Available records START
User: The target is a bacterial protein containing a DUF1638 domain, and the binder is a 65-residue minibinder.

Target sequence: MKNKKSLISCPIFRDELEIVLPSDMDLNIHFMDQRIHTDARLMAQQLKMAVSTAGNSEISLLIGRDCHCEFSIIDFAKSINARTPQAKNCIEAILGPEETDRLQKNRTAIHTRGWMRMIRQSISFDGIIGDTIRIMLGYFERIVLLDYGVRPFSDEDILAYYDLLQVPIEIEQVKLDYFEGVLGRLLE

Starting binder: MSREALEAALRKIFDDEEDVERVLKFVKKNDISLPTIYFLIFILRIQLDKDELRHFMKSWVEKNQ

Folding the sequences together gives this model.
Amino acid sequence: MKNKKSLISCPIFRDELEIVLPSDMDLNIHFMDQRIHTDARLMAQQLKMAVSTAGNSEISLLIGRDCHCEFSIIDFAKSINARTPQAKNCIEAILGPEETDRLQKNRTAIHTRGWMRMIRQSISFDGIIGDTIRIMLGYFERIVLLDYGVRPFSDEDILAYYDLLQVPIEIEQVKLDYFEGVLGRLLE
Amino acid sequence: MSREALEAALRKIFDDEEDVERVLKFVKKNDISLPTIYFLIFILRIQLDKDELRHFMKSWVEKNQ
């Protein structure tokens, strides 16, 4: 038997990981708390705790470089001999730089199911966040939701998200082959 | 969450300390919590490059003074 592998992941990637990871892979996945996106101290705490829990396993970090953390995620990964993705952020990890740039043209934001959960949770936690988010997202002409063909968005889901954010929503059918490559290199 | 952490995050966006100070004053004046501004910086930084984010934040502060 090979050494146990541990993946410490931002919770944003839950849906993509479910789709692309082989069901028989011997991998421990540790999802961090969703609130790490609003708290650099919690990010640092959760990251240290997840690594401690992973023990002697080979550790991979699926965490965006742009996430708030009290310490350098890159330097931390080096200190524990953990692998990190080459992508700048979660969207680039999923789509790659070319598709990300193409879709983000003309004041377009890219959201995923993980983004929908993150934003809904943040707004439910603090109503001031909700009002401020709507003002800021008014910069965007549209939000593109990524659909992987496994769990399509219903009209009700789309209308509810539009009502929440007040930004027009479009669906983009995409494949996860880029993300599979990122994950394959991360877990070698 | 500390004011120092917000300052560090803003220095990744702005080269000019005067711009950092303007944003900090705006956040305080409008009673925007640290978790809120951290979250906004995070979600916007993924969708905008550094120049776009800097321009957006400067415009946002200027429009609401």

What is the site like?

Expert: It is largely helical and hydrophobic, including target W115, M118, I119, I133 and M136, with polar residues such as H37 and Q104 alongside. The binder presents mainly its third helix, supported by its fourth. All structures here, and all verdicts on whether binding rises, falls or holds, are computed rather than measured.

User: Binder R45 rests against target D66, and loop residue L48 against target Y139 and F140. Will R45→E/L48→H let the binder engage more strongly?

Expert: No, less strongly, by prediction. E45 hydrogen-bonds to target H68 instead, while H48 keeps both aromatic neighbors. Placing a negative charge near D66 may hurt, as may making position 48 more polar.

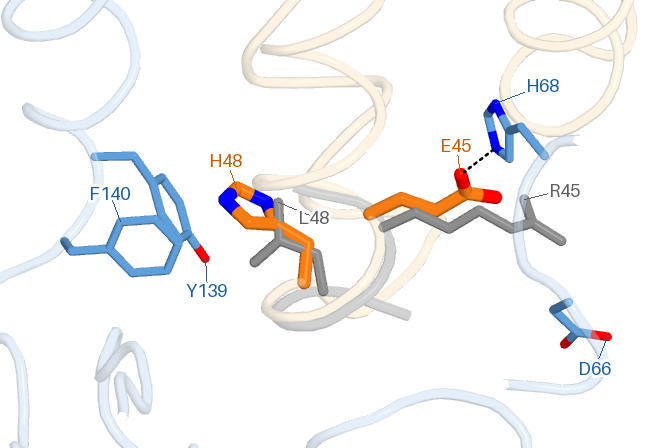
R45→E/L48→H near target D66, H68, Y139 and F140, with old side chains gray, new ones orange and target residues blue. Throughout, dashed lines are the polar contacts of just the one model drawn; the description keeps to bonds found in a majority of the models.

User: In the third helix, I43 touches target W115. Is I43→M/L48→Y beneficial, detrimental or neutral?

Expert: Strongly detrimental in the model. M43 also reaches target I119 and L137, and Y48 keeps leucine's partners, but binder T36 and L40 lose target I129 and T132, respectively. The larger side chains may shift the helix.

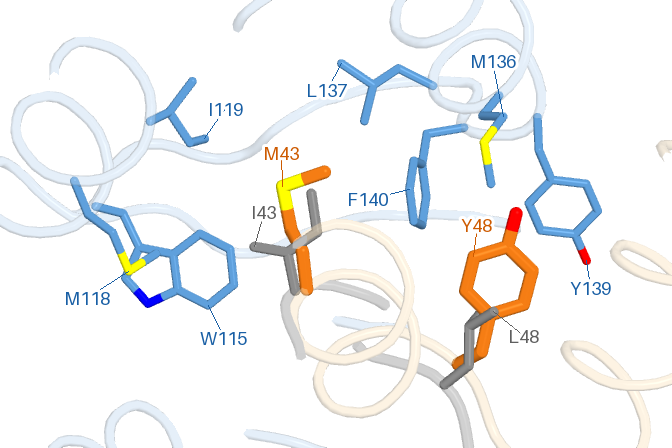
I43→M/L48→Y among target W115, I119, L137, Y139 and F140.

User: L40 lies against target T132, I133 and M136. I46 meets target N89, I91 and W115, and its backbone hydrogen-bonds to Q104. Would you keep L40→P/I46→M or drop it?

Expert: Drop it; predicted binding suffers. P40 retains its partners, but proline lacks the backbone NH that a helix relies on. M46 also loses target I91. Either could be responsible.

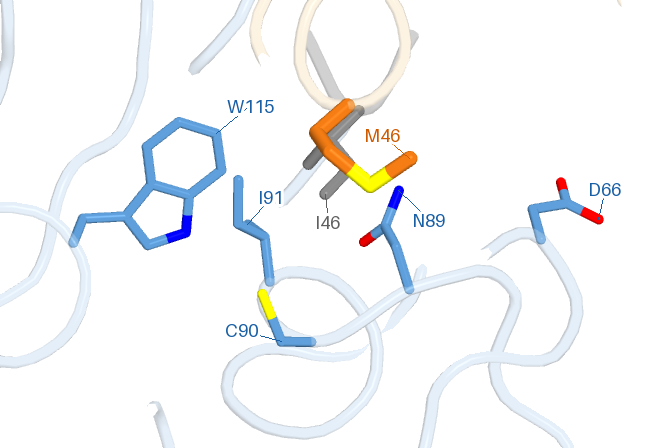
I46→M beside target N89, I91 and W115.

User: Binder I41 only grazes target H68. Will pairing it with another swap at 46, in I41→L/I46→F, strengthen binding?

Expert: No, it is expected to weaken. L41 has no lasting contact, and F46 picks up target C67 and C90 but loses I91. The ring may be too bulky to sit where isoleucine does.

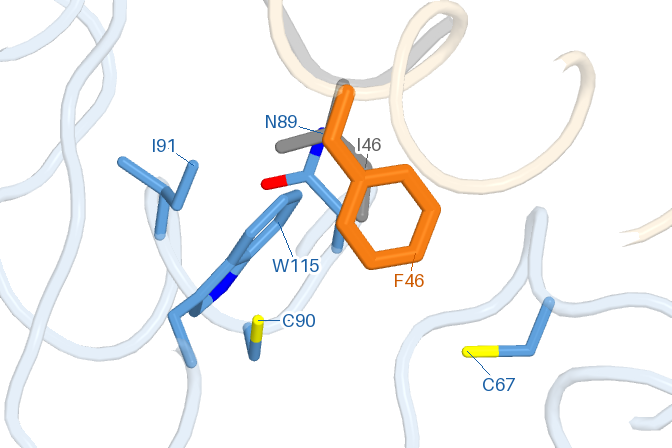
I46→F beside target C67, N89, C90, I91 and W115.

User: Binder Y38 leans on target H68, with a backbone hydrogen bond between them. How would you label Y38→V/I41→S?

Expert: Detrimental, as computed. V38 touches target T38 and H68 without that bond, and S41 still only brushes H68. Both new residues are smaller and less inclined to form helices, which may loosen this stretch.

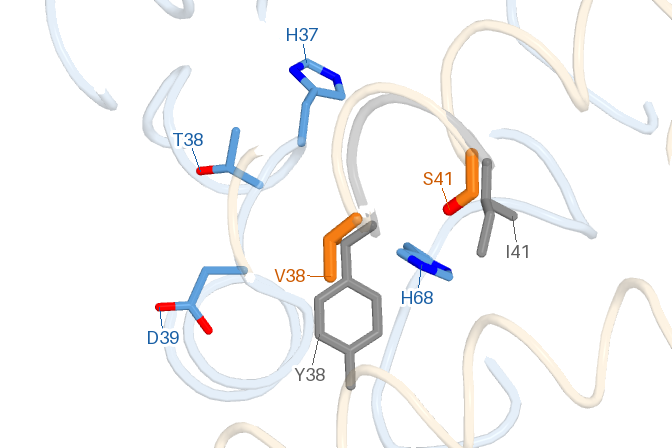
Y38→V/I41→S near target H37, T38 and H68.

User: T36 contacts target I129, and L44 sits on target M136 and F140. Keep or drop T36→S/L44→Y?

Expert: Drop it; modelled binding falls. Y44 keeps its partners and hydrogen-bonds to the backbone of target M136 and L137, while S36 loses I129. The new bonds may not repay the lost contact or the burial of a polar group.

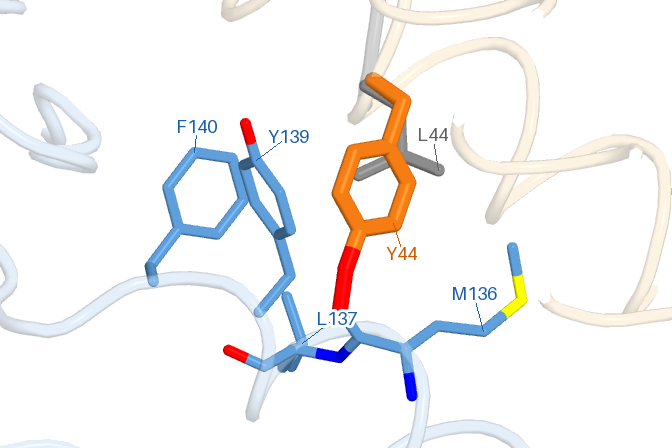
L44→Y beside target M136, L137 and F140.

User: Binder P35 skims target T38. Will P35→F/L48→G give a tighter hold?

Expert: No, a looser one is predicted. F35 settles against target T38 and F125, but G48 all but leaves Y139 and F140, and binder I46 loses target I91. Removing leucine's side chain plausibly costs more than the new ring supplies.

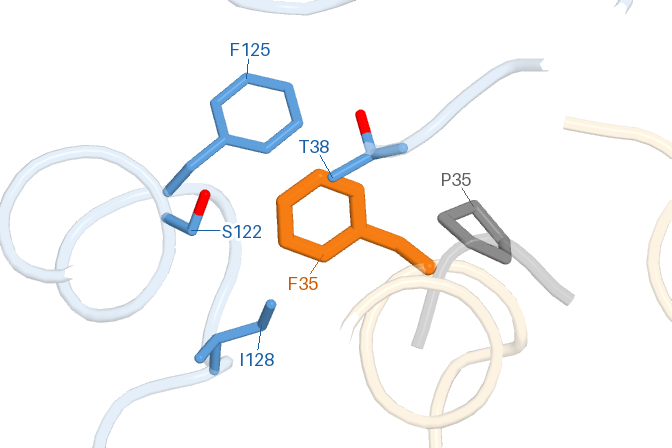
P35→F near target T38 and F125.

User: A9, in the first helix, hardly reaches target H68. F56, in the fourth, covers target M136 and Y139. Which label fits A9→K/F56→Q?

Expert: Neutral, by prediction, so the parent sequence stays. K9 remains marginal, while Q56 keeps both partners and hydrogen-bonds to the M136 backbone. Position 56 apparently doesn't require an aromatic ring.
Available records END
Problem description ->
Take from the entries every line that has the string "less".

Answer area ->
Expert: No, less strongly, by prediction. E45 hydrogen-bonds to target H68 instead, while H48 keeps both aromatic neighbors. Placing a negative charge near D66 may hurt, as may making position 48 more polar.
Expert: Detrimental, as computed. V38 touches target T38 and H68 without that bond, and S41 still only brushes H68. Both new residues are smaller and less inclined to form helices, which may loosen this stretch.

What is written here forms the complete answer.